Recorded data:
+-------+

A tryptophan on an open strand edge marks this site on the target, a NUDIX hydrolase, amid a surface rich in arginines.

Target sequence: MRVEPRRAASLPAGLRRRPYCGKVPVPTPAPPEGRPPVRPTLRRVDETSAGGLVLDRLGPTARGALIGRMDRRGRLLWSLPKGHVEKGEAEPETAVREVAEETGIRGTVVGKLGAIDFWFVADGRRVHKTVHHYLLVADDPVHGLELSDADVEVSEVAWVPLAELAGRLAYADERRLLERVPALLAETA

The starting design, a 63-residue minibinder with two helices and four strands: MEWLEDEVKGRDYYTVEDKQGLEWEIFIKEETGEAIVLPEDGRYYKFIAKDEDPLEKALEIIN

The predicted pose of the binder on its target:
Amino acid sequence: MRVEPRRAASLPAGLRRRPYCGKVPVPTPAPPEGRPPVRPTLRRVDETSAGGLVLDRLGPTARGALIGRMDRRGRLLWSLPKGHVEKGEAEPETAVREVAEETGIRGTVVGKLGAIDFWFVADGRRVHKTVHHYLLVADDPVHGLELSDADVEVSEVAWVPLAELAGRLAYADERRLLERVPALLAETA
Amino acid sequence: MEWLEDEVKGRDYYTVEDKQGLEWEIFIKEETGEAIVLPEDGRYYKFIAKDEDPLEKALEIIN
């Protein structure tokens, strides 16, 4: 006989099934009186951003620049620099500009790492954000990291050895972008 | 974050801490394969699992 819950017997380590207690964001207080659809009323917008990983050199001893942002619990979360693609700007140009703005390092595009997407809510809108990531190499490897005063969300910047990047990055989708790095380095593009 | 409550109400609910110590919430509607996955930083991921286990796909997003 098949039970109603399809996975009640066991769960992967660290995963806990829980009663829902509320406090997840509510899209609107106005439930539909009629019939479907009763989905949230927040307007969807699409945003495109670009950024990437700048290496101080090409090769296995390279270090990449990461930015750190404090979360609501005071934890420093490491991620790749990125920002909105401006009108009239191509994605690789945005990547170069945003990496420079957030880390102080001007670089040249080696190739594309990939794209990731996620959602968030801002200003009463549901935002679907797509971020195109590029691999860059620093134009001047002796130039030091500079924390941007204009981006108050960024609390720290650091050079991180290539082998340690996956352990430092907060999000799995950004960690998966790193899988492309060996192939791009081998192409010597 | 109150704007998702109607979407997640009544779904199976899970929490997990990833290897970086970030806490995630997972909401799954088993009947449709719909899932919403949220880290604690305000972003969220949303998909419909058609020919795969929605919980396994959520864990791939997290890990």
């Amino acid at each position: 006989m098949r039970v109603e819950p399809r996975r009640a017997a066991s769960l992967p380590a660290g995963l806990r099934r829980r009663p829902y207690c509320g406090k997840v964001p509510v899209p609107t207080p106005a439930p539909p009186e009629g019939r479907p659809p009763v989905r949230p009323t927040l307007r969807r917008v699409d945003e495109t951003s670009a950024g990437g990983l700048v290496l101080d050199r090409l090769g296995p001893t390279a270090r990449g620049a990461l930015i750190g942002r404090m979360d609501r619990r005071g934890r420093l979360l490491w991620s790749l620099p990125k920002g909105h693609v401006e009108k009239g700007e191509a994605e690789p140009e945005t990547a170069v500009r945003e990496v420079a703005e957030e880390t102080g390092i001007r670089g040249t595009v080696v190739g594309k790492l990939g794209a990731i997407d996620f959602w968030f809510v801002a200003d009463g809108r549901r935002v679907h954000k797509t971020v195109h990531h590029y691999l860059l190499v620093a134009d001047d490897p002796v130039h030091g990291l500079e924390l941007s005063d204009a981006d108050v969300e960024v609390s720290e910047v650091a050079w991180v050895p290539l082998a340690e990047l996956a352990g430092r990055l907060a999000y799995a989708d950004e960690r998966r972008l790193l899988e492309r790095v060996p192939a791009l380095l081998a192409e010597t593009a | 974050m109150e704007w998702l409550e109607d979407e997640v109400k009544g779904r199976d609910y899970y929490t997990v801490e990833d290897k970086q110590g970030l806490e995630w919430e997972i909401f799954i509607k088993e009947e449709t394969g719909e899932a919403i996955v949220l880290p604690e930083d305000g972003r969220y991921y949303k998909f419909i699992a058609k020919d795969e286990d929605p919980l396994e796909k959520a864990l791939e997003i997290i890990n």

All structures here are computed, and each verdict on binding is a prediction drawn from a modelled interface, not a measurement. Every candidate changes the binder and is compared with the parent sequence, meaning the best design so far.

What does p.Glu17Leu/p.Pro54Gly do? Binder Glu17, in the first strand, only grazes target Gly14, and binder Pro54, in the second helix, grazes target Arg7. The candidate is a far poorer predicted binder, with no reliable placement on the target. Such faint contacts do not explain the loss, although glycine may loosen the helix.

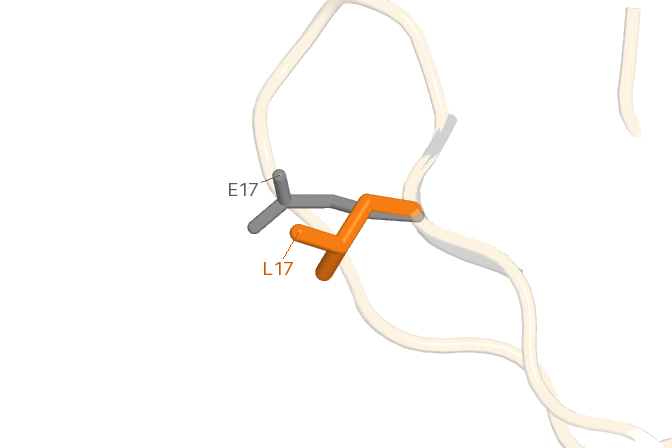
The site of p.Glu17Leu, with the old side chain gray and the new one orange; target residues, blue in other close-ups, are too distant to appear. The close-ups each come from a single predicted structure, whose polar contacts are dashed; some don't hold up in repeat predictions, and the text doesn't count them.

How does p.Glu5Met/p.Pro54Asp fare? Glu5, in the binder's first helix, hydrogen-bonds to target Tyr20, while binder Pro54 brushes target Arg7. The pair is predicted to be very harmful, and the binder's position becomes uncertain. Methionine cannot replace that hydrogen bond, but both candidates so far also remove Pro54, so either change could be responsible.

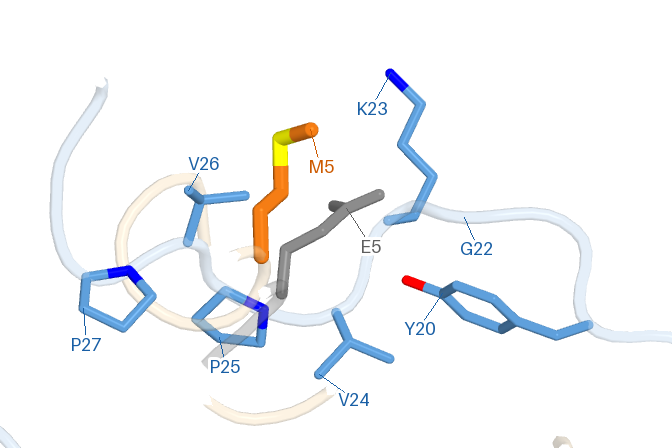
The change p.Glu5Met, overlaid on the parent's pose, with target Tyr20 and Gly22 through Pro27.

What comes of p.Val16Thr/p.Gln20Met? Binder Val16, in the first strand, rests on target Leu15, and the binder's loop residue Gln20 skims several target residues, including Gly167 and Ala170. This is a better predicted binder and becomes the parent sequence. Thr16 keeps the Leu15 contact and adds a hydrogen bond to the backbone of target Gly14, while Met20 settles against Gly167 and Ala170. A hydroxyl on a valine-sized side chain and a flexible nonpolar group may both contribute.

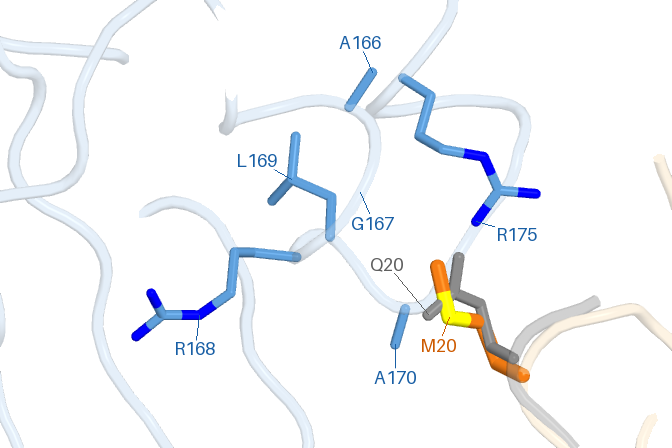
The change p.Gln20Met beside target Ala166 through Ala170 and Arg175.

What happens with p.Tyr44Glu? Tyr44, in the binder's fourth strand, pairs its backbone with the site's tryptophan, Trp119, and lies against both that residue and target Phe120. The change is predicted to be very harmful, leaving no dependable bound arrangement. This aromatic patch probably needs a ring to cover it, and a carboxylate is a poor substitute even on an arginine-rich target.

+-------+

Task goal: The answer is the entries above, given again exactly, with no pictures among them.

Answer for this exercise:
A tryptophan on an open strand edge marks this site on the target, a NUDIX hydrolase, amid a surface rich in arginines.

Target sequence: MRVEPRRAASLPAGLRRRPYCGKVPVPTPAPPEGRPPVRPTLRRVDETSAGGLVLDRLGPTARGALIGRMDRRGRLLWSLPKGHVEKGEAEPETAVREVAEETGIRGTVVGKLGAIDFWFVADGRRVHKTVHHYLLVADDPVHGLELSDADVEVSEVAWVPLAELAGRLAYADERRLLERVPALLAETA

The starting design, a 63-residue minibinder with two helices and four strands: MEWLEDEVKGRDYYTVEDKQGLEWEIFIKEETGEAIVLPEDGRYYKFIAKDEDPLEKALEIIN

The predicted pose of the binder on its target:
Amino acid sequence: MRVEPRRAASLPAGLRRRPYCGKVPVPTPAPPEGRPPVRPTLRRVDETSAGGLVLDRLGPTARGALIGRMDRRGRLLWSLPKGHVEKGEAEPETAVREVAEETGIRGTVVGKLGAIDFWFVADGRRVHKTVHHYLLVADDPVHGLELSDADVEVSEVAWVPLAELAGRLAYADERRLLERVPALLAETA
Amino acid sequence: MEWLEDEVKGRDYYTVEDKQGLEWEIFIKEETGEAIVLPEDGRYYKFIAKDEDPLEKALEIIN
């Protein structure tokens, strides 16, 4: 006989099934009186951003620049620099500009790492954000990291050895972008 | 974050801490394969699992 819950017997380590207690964001207080659809009323917008990983050199001893942002619990979360693609700007140009703005390092595009997407809510809108990531190499490897005063969300910047990047990055989708790095380095593009 | 409550109400609910110590919430509607996955930083991921286990796909997003 098949039970109603399809996975009640066991769960992967660290995963806990829980009663829902509320406090997840509510899209609107106005439930539909009629019939479907009763989905949230927040307007969807699409945003495109670009950024990437700048290496101080090409090769296995390279270090990449990461930015750190404090979360609501005071934890420093490491991620790749990125920002909105401006009108009239191509994605690789945005990547170069945003990496420079957030880390102080001007670089040249080696190739594309990939794209990731996620959602968030801002200003009463549901935002679907797509971020195109590029691999860059620093134009001047002796130039030091500079924390941007204009981006108050960024609390720290650091050079991180290539082998340690996956352990430092907060999000799995950004960690998966790193899988492309060996192939791009081998192409010597 | 109150704007998702109607979407997640009544779904199976899970929490997990990833290897970086970030806490995630997972909401799954088993009947449709719909899932919403949220880290604690305000972003969220949303998909419909058609020919795969929605919980396994959520864990791939997290890990």
């Amino acid at each position: 006989m098949r039970v109603e819950p399809r996975r009640a017997a066991s769960l992967p380590a660290g995963l806990r099934r829980r009663p829902y207690c509320g406090k997840v964001p509510v899209p609107t207080p106005a439930p539909p009186e009629g019939r479907p659809p009763v989905r949230p009323t927040l307007r969807r917008v699409d945003e495109t951003s670009a950024g990437g990983l700048v290496l101080d050199r090409l090769g296995p001893t390279a270090r990449g620049a990461l930015i750190g942002r404090m979360d609501r619990r005071g934890r420093l979360l490491w991620s790749l620099p990125k920002g909105h693609v401006e009108k009239g700007e191509a994605e690789p140009e945005t990547a170069v500009r945003e990496v420079a703005e957030e880390t102080g390092i001007r670089g040249t595009v080696v190739g594309k790492l990939g794209a990731i997407d996620f959602w968030f809510v801002a200003d009463g809108r549901r935002v679907h954000k797509t971020v195109h990531h590029y691999l860059l190499v620093a134009d001047d490897p002796v130039h030091g990291l500079e924390l941007s005063d204009a981006d108050v969300e960024v609390s720290e910047v650091a050079w991180v050895p290539l082998a340690e990047l996956a352990g430092r990055l907060a999000y799995a989708d950004e960690r998966r972008l790193l899988e492309r790095v060996p192939a791009l380095l081998a192409e010597t593009a | 974050m109150e704007w998702l409550e109607d979407e997640v109400k009544g779904r199976d609910y899970y929490t997990v801490e990833d290897k970086q110590g970030l806490e995630w919430e997972i909401f799954i509607k088993e009947e449709t394969g719909e899932a919403i996955v949220l880290p604690e930083d305000g972003r969220y991921y949303k998909f419909i699992a058609k020919d795969e286990d929605p919980l396994e796909k959520a864990l791939e997003i997290i890990n």

All structures here are computed, and each verdict on binding is a prediction drawn from a modelled interface, not a measurement. Every candidate changes the binder and is compared with the parent sequence, meaning the best design so far.

What does p.Glu17Leu/p.Pro54Gly do? Binder Glu17, in the first strand, only grazes target Gly14, and binder Pro54, in the second helix, grazes target Arg7. The candidate is a far poorer predicted binder, with no reliable placement on the target. Such faint contacts do not explain the loss, although glycine may loosen the helix.

The site of p.Glu17Leu, with the old side chain gray and the new one orange; target residues, blue in other close-ups, are too distant to appear. The close-ups each come from a single predicted structure, whose polar contacts are dashed; some don't hold up in repeat predictions, and the text doesn't count them.

How does p.Glu5Met/p.Pro54Asp fare? Glu5, in the binder's first helix, hydrogen-bonds to target Tyr20, while binder Pro54 brushes target Arg7. The pair is predicted to be very harmful, and the binder's position becomes uncertain. Methionine cannot replace that hydrogen bond, but both candidates so far also remove Pro54, so either change could be responsible.

The change p.Glu5Met, overlaid on the parent's pose, with target Tyr20 and Gly22 through Pro27.

What comes of p.Val16Thr/p.Gln20Met? Binder Val16, in the first strand, rests on target Leu15, and the binder's loop residue Gln20 skims several target residues, including Gly167 and Ala170. This is a better predicted binder and becomes the parent sequence. Thr16 keeps the Leu15 contact and adds a hydrogen bond to the backbone of target Gly14, while Met20 settles against Gly167 and Ala170. A hydroxyl on a valine-sized side chain and a flexible nonpolar group may both contribute.

The change p.Gln20Met beside target Ala166 through Ala170 and Arg175.

What happens with p.Tyr44Glu? Tyr44, in the binder's fourth strand, pairs its backbone with the site's tryptophan, Trp119, and lies against both that residue and target Phe120. The change is predicted to be very harmful, leaving no dependable bound arrangement. This aromatic patch probably needs a ring to cover it, and a carboxylate is a poor substitute even on an arginine-rich target.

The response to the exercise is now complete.